REQUIRED WORK
For the entries that follow, count the lines containing the string "MQAFVYKSLRRQGSYLYLARRDDFSTVPEPVLAPLGRLEFVLEFALTADRRLAQADPAVVRRNLTDRGFHLQVPPTMPDPMVDG" and write only the number.

*** Block opens ***

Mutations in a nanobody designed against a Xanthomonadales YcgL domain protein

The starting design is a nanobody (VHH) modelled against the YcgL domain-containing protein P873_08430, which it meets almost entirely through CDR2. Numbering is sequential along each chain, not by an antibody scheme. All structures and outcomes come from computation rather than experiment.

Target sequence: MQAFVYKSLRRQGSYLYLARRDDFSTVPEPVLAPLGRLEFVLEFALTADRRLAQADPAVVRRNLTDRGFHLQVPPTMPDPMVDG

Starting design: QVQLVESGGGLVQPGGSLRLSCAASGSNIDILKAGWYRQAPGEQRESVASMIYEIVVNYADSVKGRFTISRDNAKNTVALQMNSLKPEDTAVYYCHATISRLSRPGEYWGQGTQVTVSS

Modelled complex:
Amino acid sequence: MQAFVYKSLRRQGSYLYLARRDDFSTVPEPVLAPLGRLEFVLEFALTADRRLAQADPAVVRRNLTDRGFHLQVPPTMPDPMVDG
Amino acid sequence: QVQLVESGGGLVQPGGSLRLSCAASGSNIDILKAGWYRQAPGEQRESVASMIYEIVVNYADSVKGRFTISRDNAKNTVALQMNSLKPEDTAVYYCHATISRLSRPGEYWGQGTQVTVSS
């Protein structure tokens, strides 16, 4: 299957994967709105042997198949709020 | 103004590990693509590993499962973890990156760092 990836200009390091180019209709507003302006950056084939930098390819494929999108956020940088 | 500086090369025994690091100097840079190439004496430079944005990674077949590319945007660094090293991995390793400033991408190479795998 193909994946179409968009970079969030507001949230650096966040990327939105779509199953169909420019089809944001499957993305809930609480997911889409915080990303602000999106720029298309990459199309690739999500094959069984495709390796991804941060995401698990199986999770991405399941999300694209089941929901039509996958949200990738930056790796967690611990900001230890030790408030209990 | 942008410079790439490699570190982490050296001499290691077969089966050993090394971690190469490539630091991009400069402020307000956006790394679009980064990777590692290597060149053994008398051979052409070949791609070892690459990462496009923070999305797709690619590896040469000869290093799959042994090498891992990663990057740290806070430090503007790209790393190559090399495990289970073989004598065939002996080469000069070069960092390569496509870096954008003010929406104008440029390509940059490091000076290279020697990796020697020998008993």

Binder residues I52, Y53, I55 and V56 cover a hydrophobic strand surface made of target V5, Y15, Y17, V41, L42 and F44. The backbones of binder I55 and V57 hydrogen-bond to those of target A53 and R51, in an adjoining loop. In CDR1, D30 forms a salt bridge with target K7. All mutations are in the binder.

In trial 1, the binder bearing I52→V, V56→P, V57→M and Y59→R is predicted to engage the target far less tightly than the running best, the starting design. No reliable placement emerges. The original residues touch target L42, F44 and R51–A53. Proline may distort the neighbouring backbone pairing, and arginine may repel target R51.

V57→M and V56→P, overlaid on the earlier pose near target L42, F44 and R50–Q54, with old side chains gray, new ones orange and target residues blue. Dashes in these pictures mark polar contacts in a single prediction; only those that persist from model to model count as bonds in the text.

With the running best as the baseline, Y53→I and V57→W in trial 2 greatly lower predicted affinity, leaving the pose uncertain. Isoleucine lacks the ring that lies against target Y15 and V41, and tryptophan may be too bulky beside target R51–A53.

*** Block closes ***

TASK RESULT
2